Pemerintah Indonesia baru-baru ini mengumumkan kebijakan untuk menaikkan Pajak Pertambahan Nilai (PPN) dari 10 persen menjadi 12 persen. Keputusan ini menuai pro dan kontra di kalangan masyarakat, terutama dari kalangan pekerja.
Salah satu yang mengkritik kebijakan tersebut adalah Persatuan Hotel dan Restoran Indonesia (PHRI). Mereka menilai bahwa kenaikan PPN ini bisa berdampak negatif terhadap kesejahteraan pekerja di sektor pariwisata, terutama di hotel dan restoran.
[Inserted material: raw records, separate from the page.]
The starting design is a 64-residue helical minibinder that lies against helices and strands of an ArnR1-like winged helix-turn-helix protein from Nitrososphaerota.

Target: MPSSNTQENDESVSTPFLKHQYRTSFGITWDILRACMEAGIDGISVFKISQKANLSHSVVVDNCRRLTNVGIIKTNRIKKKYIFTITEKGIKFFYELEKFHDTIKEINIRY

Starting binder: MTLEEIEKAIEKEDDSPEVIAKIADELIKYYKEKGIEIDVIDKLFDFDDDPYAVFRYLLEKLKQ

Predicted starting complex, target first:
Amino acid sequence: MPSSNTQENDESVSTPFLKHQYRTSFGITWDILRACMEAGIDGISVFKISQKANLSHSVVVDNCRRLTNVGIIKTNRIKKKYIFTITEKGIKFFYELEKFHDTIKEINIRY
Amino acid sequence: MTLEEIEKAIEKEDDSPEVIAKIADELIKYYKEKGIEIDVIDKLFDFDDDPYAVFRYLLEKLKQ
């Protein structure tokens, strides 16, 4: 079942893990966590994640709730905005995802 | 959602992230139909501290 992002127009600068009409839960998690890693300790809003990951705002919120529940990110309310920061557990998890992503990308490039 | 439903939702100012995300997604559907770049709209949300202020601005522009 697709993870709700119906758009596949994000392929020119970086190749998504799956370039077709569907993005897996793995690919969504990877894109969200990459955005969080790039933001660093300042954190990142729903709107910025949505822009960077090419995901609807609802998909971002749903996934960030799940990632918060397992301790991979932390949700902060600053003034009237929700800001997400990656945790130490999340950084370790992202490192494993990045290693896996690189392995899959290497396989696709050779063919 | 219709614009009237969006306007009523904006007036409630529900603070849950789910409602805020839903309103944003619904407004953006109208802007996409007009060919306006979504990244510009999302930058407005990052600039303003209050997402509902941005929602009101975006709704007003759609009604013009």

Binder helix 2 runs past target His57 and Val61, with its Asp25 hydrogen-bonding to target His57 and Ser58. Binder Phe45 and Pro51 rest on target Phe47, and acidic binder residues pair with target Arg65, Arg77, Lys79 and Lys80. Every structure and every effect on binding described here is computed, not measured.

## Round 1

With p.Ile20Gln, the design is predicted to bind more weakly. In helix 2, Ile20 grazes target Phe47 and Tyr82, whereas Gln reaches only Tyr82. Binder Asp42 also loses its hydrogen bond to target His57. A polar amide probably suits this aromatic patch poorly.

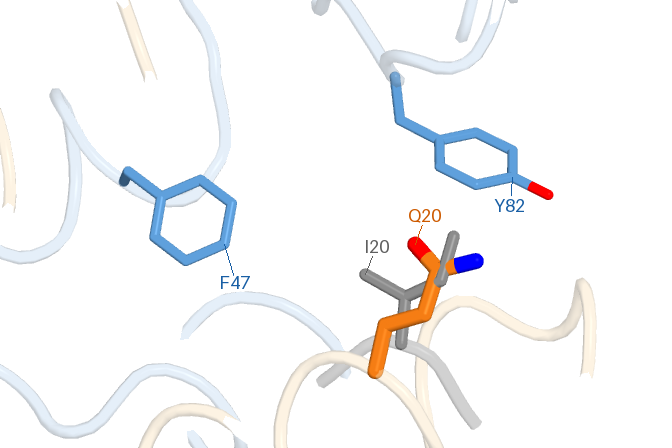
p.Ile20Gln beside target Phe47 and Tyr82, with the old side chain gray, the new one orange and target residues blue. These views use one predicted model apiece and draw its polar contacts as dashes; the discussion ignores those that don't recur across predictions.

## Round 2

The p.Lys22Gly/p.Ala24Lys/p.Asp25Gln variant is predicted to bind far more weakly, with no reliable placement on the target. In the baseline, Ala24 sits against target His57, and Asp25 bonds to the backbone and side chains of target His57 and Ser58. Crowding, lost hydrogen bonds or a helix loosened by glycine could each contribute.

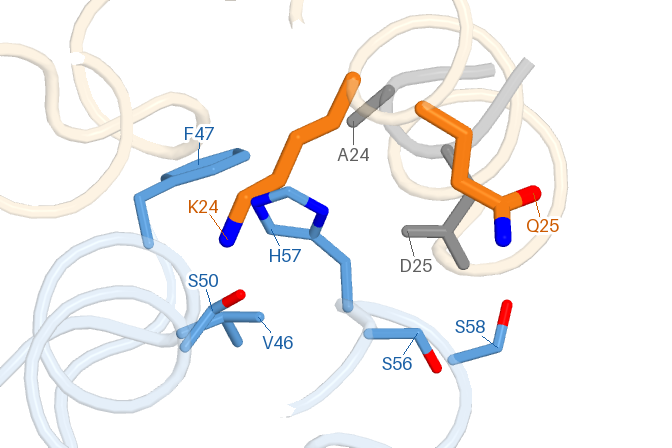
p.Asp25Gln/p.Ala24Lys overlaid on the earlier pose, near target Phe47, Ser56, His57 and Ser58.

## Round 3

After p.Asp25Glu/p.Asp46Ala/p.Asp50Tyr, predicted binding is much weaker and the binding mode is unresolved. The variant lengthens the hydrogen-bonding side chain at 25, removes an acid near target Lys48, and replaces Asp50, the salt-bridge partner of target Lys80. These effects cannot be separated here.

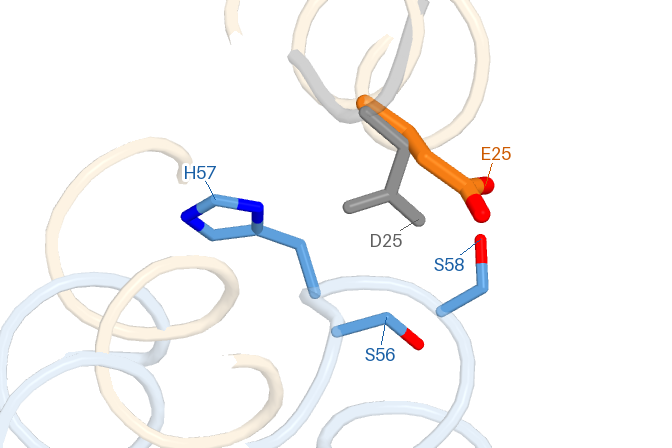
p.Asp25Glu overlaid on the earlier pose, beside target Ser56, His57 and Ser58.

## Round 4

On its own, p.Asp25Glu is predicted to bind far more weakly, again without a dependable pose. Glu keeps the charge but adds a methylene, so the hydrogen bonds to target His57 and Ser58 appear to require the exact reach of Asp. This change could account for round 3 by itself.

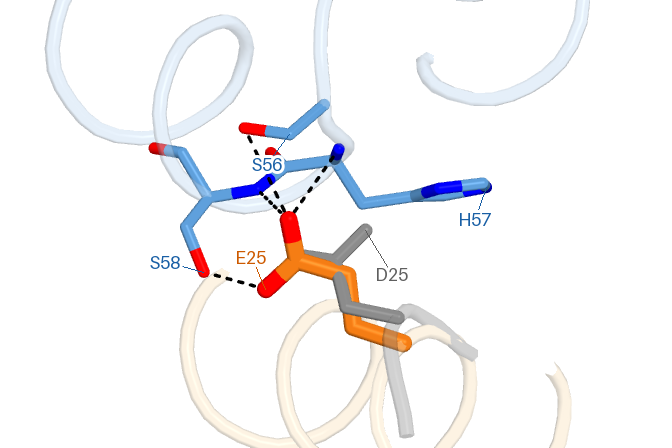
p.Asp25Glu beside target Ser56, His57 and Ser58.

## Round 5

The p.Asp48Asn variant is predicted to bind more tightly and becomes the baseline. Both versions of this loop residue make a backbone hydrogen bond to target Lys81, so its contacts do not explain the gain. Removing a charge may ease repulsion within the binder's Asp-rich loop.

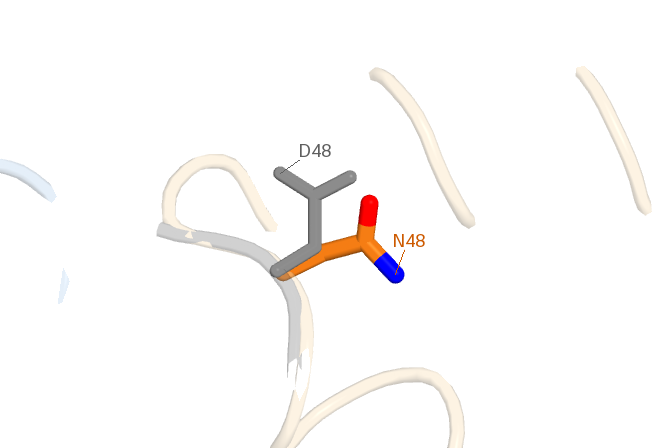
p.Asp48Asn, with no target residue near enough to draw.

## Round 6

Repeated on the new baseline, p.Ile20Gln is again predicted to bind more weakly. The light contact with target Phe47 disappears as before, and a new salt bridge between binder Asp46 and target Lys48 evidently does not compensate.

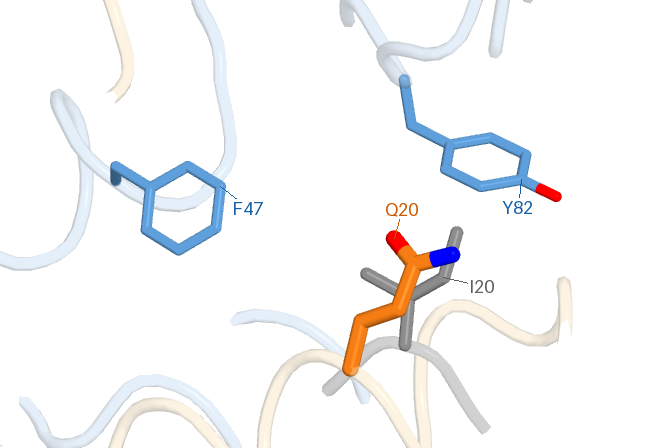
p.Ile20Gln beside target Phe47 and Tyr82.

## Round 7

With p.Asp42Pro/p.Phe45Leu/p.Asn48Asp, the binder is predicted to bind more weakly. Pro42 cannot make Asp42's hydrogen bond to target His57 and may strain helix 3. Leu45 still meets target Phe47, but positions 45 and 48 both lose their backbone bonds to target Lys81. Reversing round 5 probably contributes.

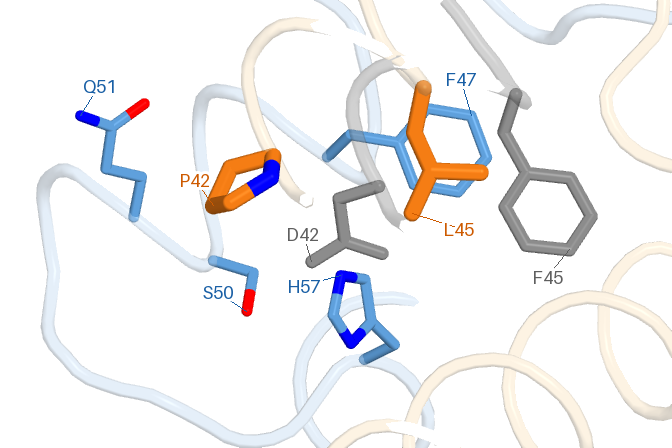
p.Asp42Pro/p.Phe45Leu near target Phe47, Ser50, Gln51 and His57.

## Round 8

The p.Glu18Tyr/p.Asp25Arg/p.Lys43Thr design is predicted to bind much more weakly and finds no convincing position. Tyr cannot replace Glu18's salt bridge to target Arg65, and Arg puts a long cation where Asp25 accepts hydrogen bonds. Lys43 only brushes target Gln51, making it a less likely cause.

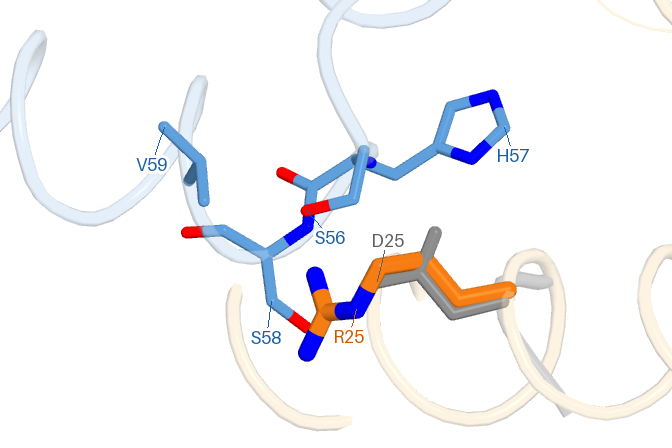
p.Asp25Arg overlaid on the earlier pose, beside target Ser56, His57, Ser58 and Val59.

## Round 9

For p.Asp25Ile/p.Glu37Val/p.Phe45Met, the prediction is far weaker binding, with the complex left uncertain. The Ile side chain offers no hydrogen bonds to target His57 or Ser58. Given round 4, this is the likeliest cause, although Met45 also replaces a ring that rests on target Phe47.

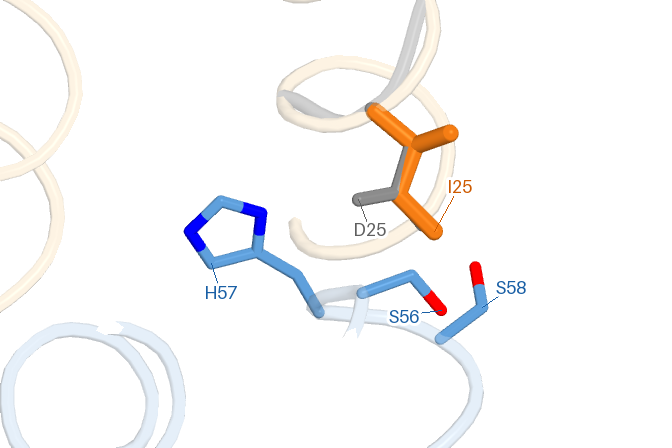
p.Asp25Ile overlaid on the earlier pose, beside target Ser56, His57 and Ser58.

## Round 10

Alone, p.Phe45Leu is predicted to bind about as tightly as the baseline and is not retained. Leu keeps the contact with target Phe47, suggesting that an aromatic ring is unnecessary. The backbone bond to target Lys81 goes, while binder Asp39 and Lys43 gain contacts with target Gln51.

Menurut PHRI, kenaikan PPN dapat mengakibatkan penurunan daya beli masyarakat, sehingga jumlah kunjungan wisatawan ke hotel dan restoran bisa menurun. Hal ini tentu akan berdampak langsung terhadap pendapatan perusahaan dan potensial mengurangi jumlah pekerja yang ada.
PHRI juga mengkhawatirkan bahwa kenaikan PPN ini bisa membuat biaya operasional hotel dan restoran menjadi lebih tinggi, sehingga perusahaan harus mencari cara untuk mengurangi biaya, salah satunya adalah dengan melakukan pemotongan gaji atau bahkan melakukan pemutusan hubungan kerja terhadap sebagian karyawan.
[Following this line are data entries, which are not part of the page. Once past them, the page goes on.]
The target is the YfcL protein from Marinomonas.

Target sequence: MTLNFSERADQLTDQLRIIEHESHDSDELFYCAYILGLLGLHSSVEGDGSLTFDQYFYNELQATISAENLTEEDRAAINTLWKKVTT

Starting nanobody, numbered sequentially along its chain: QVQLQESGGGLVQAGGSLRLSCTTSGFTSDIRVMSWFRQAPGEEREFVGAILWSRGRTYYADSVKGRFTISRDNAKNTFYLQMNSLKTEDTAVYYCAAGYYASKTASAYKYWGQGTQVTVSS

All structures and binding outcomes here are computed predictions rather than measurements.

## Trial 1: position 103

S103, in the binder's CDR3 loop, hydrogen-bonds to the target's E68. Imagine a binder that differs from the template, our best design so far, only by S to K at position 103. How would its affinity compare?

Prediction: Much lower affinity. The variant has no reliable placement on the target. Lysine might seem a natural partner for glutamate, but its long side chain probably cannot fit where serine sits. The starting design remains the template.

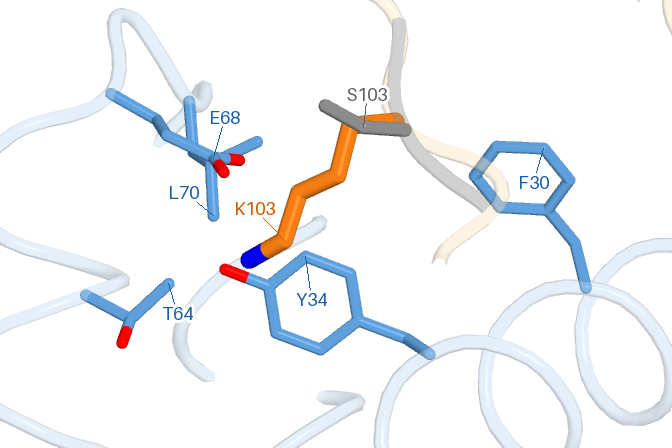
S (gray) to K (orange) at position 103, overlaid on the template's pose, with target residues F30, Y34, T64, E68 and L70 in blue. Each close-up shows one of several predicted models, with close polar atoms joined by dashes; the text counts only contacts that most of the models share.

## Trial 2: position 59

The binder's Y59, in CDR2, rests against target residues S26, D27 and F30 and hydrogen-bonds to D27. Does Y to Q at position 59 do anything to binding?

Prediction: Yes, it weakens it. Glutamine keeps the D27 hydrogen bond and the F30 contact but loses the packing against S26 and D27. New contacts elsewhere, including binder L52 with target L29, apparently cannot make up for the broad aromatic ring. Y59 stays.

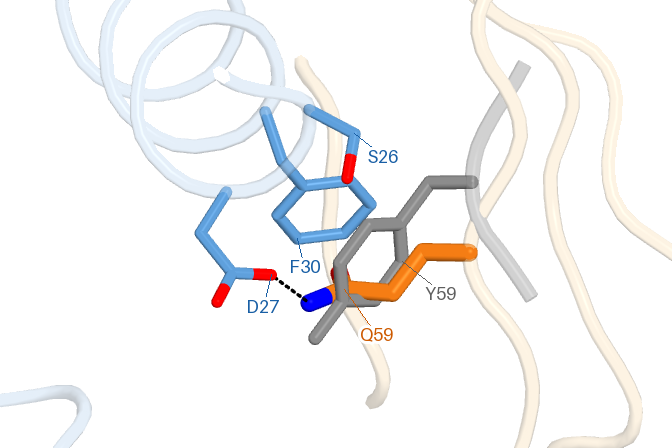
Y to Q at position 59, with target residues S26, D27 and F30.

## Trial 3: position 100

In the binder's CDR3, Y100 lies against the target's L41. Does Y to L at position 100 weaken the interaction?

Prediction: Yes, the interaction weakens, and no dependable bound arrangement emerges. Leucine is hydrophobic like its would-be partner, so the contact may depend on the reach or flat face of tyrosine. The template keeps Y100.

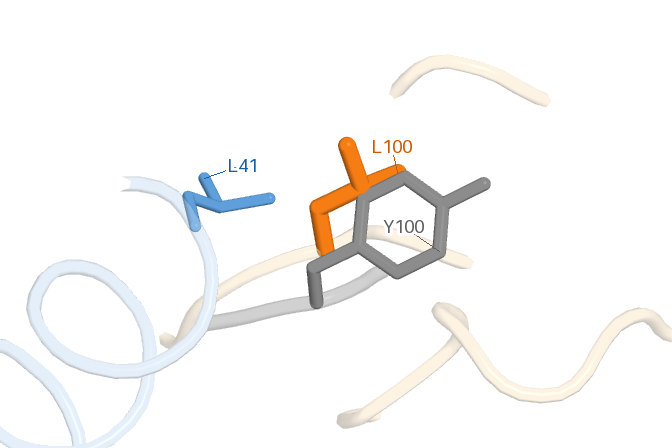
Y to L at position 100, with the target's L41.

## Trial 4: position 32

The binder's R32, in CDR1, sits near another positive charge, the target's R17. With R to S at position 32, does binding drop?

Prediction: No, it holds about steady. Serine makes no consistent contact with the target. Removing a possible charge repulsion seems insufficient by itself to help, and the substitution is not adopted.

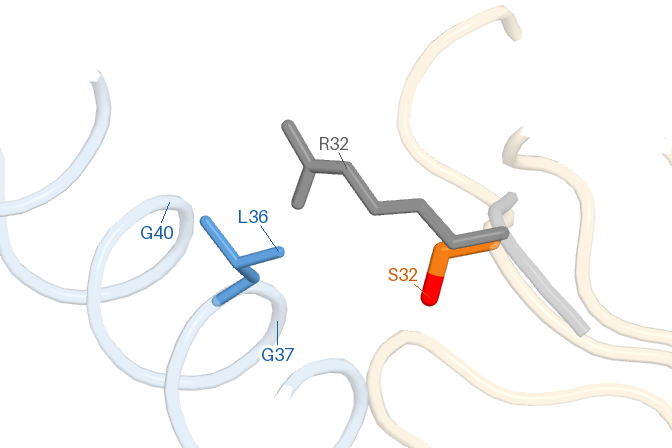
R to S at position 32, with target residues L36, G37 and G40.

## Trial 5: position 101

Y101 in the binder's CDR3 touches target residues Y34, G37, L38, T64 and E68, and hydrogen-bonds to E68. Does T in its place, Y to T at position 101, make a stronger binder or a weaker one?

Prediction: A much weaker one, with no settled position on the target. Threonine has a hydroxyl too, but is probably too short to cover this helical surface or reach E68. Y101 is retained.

Dengan demikian, PHRI menekankan pentingnya pemerintah untuk memperhatikan kesejahteraan pekerja dalam merumuskan kebijakan perpajakan. Mereka meminta agar pemerintah mempertimbangkan betapa pentingnya pekerja dalam menjaga stabilitas ekonomi negara.
Sebagai organisasi yang mewakili sektor pariwisata, PHRI juga berharap agar pemerintah dapat memberikan insentif atau stimulus kepada perusahaan di sektor pariwisata untuk mengimbangi dampak kenaikan PPN. Hal ini diharapkan dapat membantu perusahaan dalam menjaga kesejahteraan pekerja dan mengurangi potensi PHK di masa depan.
Dengan demikian, perlu adanya sinergi antara pemerintah, perusahaan, dan organisasi buruh untuk mencari solusi terbaik dalam menghadapi kenaikan PPN ini. Kesejahteraan pekerja harus tetap menjadi prioritas utama dalam pembahasan kebijakan perpajakan, demi menjaga stabilitas ekonomi dan keadilan sosial di Indonesia.